DATA PROVIDED Start Marker

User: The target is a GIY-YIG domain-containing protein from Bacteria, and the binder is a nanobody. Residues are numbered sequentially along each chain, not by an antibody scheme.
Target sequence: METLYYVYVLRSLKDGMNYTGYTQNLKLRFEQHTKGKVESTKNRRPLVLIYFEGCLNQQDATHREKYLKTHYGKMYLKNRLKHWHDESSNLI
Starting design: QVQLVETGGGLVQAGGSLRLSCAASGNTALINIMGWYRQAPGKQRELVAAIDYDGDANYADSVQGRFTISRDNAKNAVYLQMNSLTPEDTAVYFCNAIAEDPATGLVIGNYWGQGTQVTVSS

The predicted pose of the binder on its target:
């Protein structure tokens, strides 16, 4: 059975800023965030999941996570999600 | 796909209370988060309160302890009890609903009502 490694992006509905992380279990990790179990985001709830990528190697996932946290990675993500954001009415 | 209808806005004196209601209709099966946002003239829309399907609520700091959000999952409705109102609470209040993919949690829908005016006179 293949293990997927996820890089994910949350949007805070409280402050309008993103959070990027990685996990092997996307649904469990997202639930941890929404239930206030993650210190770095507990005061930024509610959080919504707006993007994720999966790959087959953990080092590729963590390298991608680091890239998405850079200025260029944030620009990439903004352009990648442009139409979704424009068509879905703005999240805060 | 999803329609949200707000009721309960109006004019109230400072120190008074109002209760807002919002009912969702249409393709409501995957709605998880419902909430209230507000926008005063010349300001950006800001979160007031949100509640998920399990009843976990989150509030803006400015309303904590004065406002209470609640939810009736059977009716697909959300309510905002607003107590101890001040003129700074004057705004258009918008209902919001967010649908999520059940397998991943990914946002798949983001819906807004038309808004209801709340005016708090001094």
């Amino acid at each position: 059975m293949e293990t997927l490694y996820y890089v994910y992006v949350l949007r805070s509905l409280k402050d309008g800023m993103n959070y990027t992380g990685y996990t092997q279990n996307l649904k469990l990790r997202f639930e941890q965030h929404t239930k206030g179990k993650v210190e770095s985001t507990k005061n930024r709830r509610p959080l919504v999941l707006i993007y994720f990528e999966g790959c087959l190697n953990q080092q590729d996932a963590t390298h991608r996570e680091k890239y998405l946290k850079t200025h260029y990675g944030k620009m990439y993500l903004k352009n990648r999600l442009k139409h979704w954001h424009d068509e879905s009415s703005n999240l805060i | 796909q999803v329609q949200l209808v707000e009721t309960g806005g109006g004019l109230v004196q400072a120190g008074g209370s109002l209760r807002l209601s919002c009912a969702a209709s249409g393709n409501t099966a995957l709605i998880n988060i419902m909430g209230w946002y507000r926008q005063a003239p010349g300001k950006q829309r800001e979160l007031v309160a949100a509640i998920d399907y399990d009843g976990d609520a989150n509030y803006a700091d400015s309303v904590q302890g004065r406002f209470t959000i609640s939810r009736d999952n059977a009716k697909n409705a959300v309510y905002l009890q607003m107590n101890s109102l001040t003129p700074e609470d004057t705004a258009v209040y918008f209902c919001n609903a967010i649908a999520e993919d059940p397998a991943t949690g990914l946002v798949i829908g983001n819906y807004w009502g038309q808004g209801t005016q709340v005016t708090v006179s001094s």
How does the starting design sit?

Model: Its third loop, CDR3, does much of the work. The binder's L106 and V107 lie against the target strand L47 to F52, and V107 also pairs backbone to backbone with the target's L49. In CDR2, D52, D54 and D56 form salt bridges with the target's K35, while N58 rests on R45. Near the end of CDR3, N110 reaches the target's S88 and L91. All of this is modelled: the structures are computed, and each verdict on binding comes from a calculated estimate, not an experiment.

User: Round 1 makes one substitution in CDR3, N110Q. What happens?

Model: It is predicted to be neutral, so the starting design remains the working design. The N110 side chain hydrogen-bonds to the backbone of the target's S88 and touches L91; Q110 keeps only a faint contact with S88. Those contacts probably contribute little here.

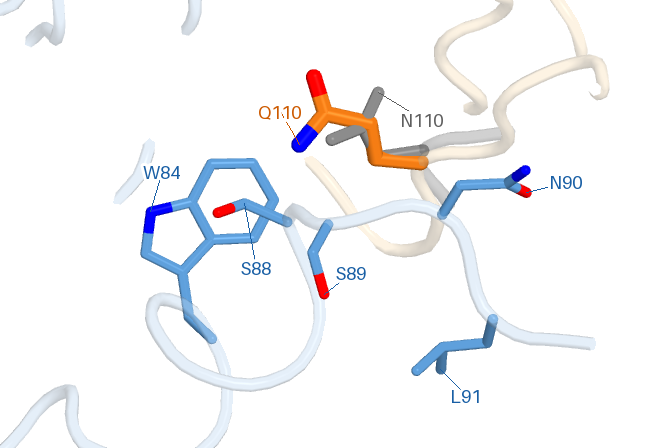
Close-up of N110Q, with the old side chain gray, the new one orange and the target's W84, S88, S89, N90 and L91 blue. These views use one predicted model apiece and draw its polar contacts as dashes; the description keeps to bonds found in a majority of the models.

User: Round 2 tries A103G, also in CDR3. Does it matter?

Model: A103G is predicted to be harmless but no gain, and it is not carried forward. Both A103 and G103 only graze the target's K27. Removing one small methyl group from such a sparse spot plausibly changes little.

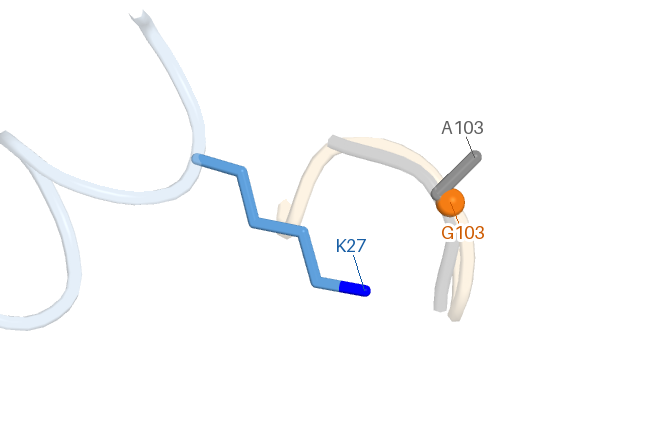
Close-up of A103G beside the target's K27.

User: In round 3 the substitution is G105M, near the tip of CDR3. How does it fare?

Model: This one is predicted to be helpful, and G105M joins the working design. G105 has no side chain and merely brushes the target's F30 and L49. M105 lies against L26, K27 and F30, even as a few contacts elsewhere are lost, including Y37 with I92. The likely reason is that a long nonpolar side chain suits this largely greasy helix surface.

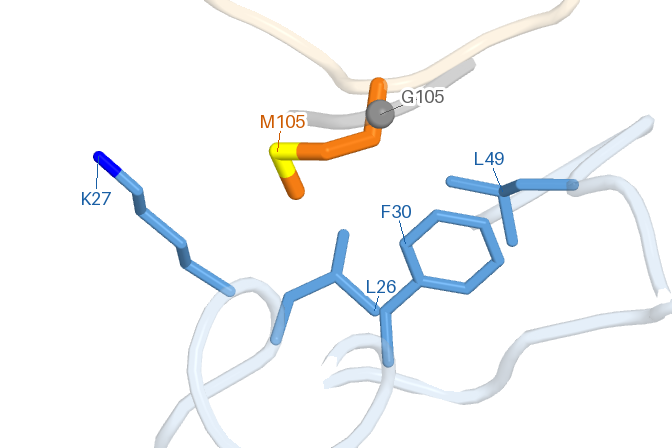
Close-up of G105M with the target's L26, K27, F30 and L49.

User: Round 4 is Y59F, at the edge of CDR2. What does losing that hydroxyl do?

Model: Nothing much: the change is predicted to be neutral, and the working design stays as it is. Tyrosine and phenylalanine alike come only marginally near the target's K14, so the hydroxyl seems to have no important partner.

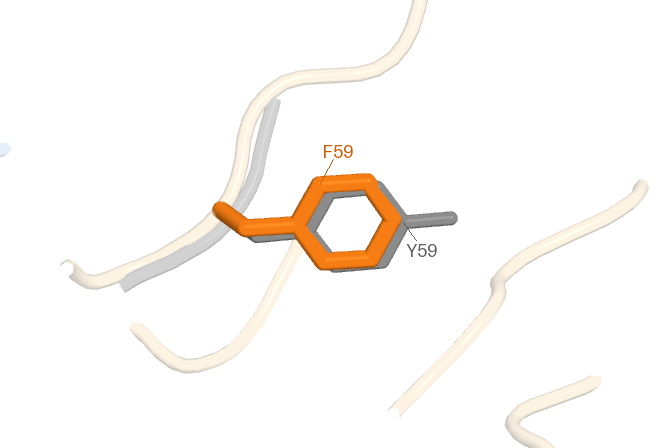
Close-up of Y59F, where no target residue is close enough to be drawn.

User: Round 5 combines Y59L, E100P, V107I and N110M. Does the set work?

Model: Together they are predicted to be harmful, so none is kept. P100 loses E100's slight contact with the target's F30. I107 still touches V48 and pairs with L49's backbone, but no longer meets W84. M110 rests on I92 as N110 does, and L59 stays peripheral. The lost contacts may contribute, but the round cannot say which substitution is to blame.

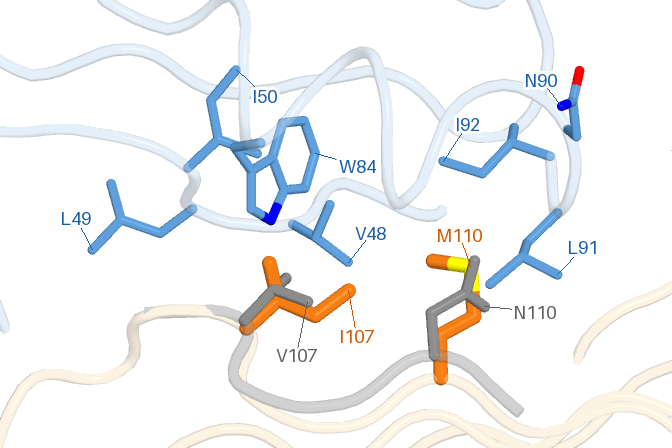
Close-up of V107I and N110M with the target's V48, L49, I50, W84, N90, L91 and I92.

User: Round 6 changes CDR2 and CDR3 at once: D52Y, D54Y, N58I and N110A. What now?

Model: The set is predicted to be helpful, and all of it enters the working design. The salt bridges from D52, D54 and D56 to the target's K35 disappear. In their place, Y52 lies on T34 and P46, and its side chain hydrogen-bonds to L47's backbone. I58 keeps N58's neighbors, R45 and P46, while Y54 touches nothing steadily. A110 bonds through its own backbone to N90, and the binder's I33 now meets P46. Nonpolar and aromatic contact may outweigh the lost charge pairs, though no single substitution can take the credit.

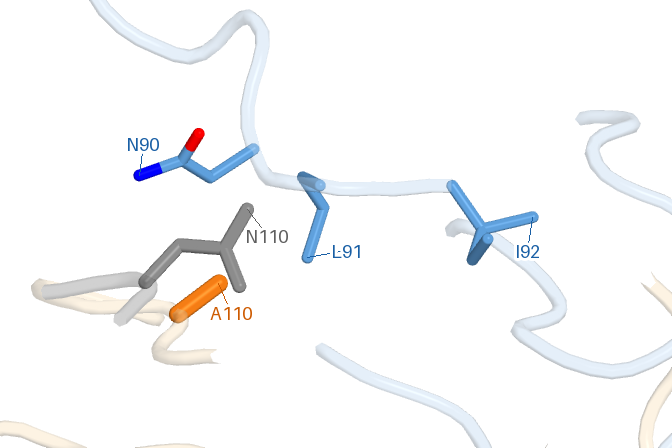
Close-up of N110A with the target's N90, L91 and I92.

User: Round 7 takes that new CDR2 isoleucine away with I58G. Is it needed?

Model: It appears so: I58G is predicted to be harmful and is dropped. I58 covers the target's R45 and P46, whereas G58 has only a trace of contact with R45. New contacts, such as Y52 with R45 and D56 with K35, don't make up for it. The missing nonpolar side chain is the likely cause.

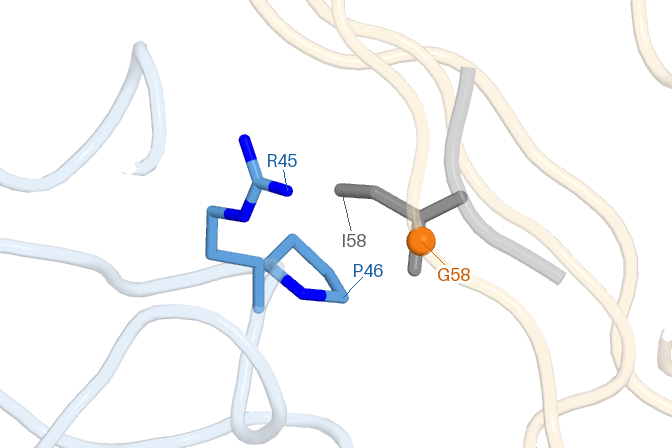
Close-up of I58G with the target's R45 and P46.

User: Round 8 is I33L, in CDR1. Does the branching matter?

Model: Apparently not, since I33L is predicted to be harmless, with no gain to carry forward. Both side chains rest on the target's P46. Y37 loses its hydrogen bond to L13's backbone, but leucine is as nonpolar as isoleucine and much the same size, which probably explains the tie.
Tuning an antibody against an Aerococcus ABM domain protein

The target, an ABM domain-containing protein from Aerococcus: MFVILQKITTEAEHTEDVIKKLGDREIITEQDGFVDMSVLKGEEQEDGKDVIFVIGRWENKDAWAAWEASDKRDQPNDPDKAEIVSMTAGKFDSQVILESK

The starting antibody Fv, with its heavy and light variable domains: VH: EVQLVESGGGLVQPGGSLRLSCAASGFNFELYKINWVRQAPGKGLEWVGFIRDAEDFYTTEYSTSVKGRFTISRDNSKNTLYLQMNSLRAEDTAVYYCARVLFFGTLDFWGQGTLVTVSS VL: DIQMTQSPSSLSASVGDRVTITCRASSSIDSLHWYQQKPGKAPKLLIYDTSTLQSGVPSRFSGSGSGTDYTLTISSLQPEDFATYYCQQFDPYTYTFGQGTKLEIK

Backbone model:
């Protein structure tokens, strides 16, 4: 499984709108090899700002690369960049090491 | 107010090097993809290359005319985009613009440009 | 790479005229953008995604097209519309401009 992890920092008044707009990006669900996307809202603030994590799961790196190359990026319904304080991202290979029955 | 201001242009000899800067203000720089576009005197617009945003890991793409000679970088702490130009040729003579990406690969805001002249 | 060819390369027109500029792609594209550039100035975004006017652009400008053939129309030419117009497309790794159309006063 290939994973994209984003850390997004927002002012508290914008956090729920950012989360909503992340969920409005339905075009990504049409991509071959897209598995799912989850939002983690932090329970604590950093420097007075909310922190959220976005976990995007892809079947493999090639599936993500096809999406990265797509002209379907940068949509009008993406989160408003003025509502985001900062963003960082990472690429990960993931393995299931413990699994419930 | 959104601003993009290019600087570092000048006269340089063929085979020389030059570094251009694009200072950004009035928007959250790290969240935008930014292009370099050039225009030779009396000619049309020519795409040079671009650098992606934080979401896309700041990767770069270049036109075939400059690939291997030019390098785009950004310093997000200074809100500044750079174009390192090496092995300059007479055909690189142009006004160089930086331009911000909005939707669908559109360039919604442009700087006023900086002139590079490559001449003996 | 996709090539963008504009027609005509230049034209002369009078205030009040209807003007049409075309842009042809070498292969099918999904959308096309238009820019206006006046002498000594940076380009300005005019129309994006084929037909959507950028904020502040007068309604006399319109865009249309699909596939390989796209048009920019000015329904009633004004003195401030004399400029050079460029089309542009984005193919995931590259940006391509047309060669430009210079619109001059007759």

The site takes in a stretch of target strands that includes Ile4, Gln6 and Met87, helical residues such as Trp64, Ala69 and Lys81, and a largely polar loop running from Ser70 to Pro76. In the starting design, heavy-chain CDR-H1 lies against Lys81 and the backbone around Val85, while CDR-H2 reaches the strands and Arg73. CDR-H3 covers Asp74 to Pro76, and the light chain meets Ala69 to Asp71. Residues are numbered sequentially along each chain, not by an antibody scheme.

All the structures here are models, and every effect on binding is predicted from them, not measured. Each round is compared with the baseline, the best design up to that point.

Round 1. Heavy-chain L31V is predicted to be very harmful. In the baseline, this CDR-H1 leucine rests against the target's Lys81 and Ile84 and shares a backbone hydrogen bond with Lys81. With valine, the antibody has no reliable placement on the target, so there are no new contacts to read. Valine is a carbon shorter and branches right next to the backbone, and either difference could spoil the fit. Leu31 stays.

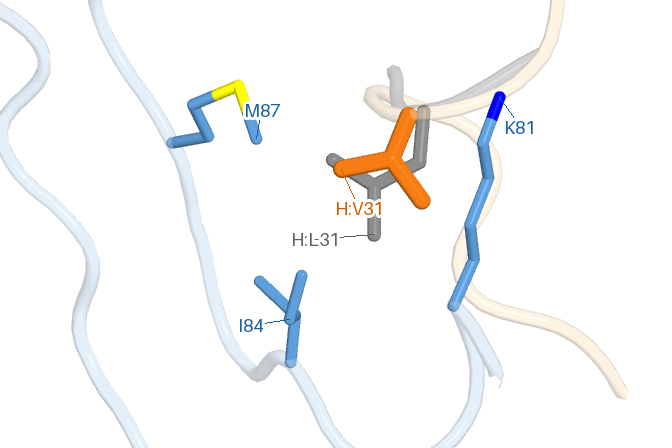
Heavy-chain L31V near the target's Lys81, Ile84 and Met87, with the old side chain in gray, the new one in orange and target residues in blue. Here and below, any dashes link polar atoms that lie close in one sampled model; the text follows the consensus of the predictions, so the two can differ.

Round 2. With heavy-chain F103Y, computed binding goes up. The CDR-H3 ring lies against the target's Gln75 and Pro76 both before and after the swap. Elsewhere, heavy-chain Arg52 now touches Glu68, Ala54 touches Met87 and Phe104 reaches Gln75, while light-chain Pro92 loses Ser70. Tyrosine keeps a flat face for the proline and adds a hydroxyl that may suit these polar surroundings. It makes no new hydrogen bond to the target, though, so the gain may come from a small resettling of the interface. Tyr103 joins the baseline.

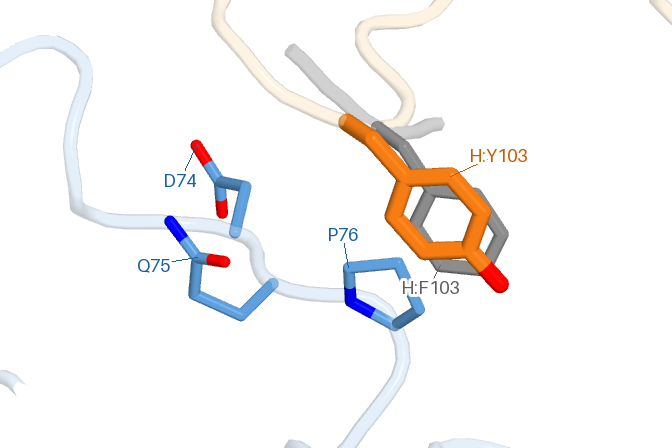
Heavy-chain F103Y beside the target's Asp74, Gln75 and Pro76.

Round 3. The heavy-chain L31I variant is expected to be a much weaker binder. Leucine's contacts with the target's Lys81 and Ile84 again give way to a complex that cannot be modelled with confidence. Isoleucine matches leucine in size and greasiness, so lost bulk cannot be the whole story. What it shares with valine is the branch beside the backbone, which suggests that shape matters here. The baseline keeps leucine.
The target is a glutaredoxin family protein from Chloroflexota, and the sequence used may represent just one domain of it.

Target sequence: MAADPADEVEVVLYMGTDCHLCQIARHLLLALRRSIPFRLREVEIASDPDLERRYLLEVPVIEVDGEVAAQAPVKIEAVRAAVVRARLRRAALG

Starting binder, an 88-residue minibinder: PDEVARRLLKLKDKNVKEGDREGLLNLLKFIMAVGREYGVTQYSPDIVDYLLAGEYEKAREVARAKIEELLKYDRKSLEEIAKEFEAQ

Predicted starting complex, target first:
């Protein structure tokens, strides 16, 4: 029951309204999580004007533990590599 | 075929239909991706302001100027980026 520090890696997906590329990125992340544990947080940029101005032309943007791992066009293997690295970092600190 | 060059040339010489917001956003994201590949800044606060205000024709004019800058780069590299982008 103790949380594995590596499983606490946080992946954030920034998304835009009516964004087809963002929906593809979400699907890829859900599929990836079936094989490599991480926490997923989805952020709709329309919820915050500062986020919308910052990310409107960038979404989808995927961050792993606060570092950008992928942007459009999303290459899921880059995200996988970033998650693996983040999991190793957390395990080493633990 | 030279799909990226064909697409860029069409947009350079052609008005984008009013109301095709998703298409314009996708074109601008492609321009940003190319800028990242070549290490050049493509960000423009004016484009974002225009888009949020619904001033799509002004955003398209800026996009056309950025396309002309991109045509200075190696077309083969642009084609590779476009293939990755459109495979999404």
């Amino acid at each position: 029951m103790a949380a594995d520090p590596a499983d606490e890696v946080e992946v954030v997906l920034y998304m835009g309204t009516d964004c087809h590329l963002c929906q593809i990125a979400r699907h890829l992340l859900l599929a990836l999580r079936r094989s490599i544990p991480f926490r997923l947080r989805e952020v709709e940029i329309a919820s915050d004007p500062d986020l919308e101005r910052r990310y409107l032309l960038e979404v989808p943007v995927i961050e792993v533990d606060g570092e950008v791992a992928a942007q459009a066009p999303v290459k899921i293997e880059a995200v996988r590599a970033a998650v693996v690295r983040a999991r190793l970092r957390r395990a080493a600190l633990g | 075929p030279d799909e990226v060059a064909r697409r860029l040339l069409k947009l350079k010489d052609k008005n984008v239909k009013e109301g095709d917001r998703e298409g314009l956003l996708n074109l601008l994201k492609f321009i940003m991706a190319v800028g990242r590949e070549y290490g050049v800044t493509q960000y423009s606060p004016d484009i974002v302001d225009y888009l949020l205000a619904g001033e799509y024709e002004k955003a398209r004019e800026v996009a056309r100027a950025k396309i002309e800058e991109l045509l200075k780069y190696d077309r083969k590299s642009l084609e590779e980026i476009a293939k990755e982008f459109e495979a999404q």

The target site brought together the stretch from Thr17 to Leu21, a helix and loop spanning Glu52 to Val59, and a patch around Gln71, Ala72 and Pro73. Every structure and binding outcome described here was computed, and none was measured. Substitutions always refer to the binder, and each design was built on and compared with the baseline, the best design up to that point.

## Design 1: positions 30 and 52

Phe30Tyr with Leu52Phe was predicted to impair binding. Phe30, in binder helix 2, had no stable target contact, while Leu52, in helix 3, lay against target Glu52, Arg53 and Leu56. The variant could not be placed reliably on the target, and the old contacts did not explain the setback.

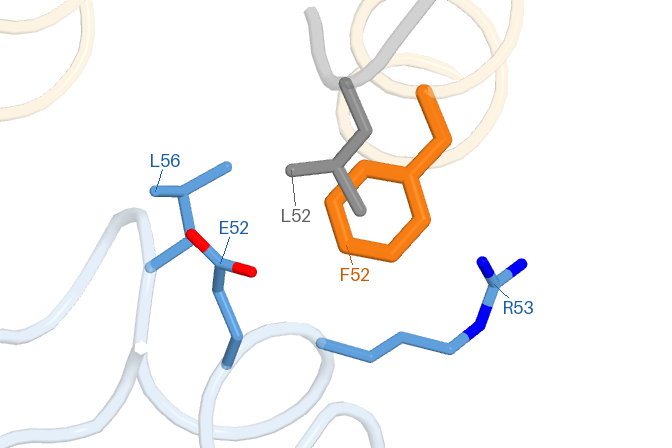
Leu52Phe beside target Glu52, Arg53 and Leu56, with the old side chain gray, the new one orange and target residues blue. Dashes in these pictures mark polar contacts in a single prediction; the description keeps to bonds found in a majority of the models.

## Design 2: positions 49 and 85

DATA PROVIDED End Marker

Starting with the first line of the records above, give back each line exactly until the line with "The predicted pose" has been given as well.

## WRITTEN SOLUTION
User: The target is a GIY-YIG domain-containing protein from Bacteria, and the binder is a nanobody. Residues are numbered sequentially along each chain, not by an antibody scheme.
Target sequence: METLYYVYVLRSLKDGMNYTGYTQNLKLRFEQHTKGKVESTKNRRPLVLIYFEGCLNQQDATHREKYLKTHYGKMYLKNRLKHWHDESSNLI
Starting design: QVQLVETGGGLVQAGGSLRLSCAASGNTALINIMGWYRQAPGKQRELVAAIDYDGDANYADSVQGRFTISRDNAKNAVYLQMNSLTPEDTAVYFCNAIAEDPATGLVIGNYWGQGTQVTVSS

The predicted pose of the binder on its target:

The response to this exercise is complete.